6. You pay for travel perks you don’t use.
Free checked bags and companion tickets are sweet incentives to sign up for a travel credit card. The problem is, these freebies aren’t really free if the card has a high annual fee.
Duren says balancing the value of travel extras against what you’re paying for an annual fee comes down to how frequently you travel. “If you regularly fly for business, something like free TSA Precheck is a great perk.” If you only fly once or twice a year? Not so much.
Video: How your points can pay for memorable experiences
The cards that offer statement credits for TSA PreCheck or Global Entry fees also tend to offer other top-shelf benefits, such as free lounge access and annual statement credits for travel-related incidentals. Not surprisingly, they’re also the cards with some of the highest annual fees.

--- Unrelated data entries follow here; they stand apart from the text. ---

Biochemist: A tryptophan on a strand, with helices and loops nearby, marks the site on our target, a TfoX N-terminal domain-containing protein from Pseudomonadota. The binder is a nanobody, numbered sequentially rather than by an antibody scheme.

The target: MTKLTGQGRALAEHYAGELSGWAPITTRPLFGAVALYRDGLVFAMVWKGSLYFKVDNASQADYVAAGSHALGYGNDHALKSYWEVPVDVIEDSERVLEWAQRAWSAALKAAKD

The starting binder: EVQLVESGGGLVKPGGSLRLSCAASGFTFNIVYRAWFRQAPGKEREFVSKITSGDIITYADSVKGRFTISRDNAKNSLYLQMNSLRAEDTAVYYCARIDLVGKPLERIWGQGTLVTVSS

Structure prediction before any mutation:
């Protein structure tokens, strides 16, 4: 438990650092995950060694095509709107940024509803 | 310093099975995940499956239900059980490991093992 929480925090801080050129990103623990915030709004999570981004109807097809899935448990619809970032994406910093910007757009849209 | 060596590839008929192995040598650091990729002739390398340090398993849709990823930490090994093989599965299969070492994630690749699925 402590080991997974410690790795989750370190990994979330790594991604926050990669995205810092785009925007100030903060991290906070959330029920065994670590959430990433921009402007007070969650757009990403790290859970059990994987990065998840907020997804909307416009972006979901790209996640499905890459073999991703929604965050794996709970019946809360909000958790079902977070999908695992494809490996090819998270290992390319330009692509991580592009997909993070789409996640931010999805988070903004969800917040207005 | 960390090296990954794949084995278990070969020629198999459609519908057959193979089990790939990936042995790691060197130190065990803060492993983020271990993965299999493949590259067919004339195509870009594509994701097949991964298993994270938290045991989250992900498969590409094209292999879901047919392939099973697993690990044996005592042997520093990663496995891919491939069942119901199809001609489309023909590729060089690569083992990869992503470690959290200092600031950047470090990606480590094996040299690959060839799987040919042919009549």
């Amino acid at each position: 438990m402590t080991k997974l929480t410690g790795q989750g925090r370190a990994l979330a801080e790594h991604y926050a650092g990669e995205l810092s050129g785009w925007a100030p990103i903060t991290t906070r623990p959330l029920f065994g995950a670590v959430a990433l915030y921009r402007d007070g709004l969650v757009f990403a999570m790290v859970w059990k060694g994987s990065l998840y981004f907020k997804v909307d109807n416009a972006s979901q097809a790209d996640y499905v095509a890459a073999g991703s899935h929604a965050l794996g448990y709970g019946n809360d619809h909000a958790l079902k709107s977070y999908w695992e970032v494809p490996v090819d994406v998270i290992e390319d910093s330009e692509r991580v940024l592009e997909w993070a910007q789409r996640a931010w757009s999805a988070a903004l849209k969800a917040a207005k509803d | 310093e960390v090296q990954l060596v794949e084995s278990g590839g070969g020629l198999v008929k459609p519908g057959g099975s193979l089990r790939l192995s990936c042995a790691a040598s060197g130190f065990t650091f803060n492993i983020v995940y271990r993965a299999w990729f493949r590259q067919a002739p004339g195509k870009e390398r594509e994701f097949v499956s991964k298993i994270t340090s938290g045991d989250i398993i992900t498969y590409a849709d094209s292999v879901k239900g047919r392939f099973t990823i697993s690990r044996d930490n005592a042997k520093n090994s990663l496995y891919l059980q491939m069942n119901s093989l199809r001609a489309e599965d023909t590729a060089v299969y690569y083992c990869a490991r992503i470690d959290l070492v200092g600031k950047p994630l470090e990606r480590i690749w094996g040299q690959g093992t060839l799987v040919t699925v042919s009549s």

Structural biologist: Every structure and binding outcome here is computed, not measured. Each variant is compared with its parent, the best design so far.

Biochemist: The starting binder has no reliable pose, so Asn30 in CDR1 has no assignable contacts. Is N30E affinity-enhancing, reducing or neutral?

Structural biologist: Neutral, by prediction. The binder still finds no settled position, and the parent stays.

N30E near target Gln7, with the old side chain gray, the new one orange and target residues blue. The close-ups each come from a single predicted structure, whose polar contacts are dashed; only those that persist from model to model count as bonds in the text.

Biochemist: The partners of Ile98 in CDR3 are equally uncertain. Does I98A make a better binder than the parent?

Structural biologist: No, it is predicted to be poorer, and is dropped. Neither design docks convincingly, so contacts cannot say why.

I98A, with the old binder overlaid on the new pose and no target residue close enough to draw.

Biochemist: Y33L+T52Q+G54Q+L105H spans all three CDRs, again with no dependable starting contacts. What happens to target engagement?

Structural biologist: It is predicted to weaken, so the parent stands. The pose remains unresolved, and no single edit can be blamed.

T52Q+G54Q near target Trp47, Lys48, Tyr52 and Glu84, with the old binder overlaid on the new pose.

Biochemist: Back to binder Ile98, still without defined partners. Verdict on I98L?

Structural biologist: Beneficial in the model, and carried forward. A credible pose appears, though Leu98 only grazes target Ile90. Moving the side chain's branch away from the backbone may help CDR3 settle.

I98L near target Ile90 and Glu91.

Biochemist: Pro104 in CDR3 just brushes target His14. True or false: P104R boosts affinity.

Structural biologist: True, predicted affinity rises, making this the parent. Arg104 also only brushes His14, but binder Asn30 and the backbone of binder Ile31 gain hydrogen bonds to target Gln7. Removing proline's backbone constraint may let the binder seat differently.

Not sure if that’s reasonable for your budget? “Before you commit to paying a hefty annual fee, take a hard look at your lifestyle to judge if the benefits are worth it,” says Smith.

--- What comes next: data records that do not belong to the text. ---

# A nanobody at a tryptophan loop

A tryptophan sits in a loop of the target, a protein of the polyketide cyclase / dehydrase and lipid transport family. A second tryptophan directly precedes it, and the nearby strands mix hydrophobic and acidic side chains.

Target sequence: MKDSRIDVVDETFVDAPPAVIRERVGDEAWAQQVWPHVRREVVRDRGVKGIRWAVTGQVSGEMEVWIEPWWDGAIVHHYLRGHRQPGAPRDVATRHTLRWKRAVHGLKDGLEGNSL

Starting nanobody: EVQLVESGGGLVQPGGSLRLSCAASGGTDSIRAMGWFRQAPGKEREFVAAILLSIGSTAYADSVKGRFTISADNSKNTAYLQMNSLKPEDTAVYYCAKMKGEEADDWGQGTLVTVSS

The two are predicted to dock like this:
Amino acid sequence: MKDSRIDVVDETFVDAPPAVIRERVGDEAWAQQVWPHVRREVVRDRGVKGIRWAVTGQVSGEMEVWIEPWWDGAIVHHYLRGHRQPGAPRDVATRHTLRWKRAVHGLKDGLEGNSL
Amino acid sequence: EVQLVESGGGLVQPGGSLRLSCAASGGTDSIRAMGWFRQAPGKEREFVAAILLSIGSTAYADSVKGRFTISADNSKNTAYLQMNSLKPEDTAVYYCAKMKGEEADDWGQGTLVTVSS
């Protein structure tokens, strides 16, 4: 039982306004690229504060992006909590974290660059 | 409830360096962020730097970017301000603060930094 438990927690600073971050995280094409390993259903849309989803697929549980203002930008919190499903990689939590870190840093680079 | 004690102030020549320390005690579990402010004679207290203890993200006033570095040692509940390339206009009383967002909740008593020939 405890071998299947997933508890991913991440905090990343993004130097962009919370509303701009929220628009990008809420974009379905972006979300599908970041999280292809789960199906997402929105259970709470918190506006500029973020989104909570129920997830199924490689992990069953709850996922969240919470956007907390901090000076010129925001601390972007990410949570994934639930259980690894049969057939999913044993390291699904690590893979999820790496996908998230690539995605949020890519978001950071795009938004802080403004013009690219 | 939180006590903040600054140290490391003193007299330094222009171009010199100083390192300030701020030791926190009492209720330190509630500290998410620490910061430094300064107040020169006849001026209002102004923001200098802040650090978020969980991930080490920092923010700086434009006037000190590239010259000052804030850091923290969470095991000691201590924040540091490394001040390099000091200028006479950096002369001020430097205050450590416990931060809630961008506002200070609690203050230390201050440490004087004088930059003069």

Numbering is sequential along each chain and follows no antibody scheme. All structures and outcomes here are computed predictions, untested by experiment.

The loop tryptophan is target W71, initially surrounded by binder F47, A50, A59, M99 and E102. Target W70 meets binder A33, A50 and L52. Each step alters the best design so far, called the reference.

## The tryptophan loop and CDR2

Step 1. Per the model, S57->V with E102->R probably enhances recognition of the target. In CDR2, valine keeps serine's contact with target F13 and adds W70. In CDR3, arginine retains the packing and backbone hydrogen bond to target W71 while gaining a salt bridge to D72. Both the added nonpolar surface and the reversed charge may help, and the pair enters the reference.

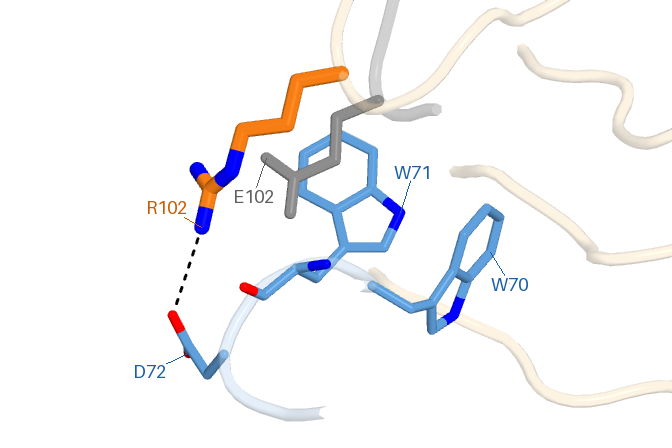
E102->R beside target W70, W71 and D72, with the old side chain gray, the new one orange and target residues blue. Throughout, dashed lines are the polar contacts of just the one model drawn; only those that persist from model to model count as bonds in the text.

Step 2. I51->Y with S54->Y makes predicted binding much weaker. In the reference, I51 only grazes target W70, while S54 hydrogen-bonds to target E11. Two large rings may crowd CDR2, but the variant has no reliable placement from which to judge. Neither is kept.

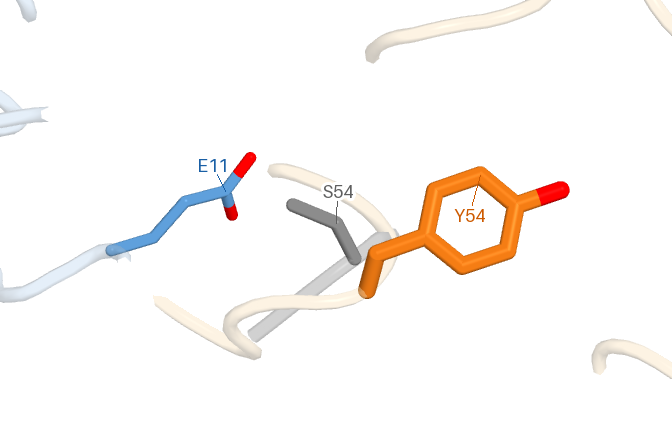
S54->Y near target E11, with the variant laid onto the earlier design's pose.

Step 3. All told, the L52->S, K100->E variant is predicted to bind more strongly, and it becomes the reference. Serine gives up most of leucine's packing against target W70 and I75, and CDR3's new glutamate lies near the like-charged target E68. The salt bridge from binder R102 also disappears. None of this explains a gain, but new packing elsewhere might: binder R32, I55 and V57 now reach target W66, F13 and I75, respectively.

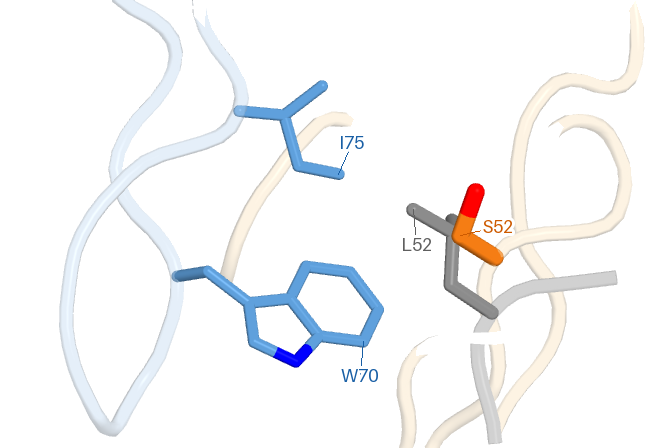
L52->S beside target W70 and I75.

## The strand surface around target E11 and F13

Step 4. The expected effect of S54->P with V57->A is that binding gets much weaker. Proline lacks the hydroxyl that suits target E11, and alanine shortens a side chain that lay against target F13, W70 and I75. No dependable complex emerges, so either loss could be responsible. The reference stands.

7. You’re using a travel card with a foreign transaction fee.
Foreign transaction fees can be the bane of an international traveler’s existence. Cards that charge this fee tack on a 1 to 3 percent surcharge on anything you spend outside the U.S. – as well as online purchases made from the U.S. on foreign websites.

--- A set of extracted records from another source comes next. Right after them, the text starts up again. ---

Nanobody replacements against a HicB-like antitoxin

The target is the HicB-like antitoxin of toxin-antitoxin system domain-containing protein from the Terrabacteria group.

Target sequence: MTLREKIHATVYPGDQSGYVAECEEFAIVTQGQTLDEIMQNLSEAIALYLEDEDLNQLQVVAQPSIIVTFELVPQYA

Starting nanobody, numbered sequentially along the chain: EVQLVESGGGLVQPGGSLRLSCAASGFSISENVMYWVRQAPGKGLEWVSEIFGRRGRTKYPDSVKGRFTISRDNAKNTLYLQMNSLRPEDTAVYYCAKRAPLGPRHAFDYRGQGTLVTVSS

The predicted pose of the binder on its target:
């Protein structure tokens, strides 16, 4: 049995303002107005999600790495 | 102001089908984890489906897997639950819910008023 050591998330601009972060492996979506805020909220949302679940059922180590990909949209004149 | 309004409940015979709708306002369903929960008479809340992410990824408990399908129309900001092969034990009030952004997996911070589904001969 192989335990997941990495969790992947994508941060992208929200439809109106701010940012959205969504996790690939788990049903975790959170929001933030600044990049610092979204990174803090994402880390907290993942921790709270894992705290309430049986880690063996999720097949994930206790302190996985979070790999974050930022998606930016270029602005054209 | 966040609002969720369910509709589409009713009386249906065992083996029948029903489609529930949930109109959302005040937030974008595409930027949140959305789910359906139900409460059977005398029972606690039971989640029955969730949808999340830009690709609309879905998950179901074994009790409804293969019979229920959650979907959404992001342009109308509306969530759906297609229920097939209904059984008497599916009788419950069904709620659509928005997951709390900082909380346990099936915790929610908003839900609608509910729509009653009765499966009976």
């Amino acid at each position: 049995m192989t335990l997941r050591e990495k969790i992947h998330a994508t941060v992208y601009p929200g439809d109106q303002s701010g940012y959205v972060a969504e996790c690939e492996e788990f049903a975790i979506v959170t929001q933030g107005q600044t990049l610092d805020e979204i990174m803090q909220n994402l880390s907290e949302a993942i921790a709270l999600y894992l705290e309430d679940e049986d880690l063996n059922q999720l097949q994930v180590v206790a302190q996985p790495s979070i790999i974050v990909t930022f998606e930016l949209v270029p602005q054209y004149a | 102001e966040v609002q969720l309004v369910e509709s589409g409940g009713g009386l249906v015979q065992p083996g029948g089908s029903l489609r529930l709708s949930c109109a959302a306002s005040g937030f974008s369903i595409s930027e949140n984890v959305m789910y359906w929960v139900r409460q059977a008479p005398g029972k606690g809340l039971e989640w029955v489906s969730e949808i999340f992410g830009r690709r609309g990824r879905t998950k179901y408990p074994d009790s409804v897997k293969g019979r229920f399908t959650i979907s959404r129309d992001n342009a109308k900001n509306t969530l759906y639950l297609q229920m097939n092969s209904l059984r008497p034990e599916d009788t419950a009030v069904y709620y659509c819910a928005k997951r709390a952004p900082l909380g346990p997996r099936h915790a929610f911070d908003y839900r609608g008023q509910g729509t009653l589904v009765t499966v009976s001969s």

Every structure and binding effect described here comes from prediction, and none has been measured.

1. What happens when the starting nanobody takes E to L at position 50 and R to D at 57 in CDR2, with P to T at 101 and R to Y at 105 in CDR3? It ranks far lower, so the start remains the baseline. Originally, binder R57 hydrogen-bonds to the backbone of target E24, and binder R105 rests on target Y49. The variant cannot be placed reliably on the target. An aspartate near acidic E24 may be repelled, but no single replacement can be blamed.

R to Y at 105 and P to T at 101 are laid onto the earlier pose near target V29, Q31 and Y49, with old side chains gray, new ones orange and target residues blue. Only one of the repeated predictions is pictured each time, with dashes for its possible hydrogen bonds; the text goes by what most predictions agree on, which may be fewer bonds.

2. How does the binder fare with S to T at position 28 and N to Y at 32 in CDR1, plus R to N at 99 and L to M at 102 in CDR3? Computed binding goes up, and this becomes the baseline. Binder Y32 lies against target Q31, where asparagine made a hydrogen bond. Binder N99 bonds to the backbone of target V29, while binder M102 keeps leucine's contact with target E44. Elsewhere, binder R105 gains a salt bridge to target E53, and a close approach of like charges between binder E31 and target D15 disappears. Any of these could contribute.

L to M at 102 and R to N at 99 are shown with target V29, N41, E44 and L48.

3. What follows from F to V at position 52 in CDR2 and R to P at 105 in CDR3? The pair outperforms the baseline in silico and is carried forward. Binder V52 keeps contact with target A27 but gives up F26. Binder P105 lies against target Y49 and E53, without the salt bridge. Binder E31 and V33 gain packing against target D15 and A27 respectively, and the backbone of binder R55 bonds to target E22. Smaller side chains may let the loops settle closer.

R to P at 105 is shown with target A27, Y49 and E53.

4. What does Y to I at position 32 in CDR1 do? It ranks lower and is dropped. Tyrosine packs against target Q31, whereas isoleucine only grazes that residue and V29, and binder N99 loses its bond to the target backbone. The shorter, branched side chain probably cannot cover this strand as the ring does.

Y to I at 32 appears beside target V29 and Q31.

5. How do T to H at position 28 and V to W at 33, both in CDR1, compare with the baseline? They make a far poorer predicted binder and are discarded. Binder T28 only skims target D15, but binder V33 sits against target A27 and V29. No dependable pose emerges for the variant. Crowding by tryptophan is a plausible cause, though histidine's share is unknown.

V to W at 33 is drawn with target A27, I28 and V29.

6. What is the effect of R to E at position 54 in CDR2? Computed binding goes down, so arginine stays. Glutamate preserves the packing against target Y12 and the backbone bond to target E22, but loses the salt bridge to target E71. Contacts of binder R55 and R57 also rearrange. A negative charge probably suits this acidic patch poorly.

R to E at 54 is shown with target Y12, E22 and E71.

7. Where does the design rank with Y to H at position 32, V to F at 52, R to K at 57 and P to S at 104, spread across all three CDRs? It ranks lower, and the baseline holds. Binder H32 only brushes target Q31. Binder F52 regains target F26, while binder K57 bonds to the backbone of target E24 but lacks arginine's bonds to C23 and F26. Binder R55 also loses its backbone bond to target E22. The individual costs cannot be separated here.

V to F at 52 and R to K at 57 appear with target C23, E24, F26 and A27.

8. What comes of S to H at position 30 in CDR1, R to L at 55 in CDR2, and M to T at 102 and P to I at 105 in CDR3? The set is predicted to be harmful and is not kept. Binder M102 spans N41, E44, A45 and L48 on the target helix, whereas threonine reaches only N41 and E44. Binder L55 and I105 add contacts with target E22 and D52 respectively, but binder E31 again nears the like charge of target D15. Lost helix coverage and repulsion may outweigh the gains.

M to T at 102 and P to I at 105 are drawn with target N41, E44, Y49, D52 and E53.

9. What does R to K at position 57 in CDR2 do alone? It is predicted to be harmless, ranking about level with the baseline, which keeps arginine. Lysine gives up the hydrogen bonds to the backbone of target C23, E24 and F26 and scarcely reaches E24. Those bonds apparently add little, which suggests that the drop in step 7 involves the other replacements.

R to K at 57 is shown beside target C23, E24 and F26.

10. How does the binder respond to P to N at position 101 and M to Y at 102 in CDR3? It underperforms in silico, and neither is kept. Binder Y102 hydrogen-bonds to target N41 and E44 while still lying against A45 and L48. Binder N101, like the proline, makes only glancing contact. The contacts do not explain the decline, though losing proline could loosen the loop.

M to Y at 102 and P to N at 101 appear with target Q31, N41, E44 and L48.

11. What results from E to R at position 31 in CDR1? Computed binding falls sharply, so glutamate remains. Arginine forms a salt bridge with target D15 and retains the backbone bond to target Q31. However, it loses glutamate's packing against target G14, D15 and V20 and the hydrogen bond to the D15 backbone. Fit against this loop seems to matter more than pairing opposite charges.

The Capital One VentureOne Rewards credit card is one foreign transaction fee-free option; the Chase Sapphire Preferred card is another.
8. You choose the wrong booking option.
Book through the airline or book through your card’s travel portal? It’s a tough question and one you can’t afford to get wrong.
Booking directly through the airline may be easier than using your card’s travel portal as a middleman. And, it might offer better flight options with fewer restrictions.
On the other hand, if your card offers a bonus when you book through the portal, booking with the airline would mean missing out on those extra miles or points.
Duren says to carefully consider pricing before you book through your card’s travel portal. If the pricing for flights or rooms is higher through the portal versus booking directly with the airline or hotel, that shrinks the value you get from earning a rewards bonus.
9. You don’t pay attention to rewards categories.
Some travel credit cards keep things simple by letting you earn one flat rewards rate on everything you spend. Others mix things up with different rewards categories.
The Premier Rewards Gold Card from American Express is a great example. This card offers 3x points for flights booked directly at the airlines and 2x points at U.S. restaurants, U.S. gas stations and U.S. supermarkets. All other purchases earn 1 point per dollar.
Seems simple enough, but can you go wrong if you book flights through travel sites such as Kayak or Orbitz? A flight’s a flight, right?
Video: 5 credit card questions to ask before traveling overseas
Pro tip: If you struggle to keep track of where you can earn the most rewards, stick with a travel card that pays the same generous rewards rate on everything you spend, such as the Capital One Venture Rewards card.
10. You’re a sucker for a big introductory rewards bonus.
Getting a big introductory sign-up bonus with a new travel credit card feels like hitting the jackpot, but chasing after those bonuses can be dangerous.
Duren says introductory bonuses make you focus on the short-term payoff, rather than thinking about the card from a long-term perspective. In the process, you overlook a critical part of the equation: the minimum spending requirement.
“If you’re choosing a new card based on the sign-up bonus, ask yourself if meeting the minimum spending requirement is worth it,” says Frankel.
If you have to spend $3,000, $4,000 or $5,000 to nab the bonus, how likely are you to pay it off in full right away? The more interest you pay because you’re carrying a balance, the more value is siphoned away from the rewards bonus.
Be smart and look at things objectively as you compare bonus offers, says Bakke. “Get out the calculator and see what makes the best sense.”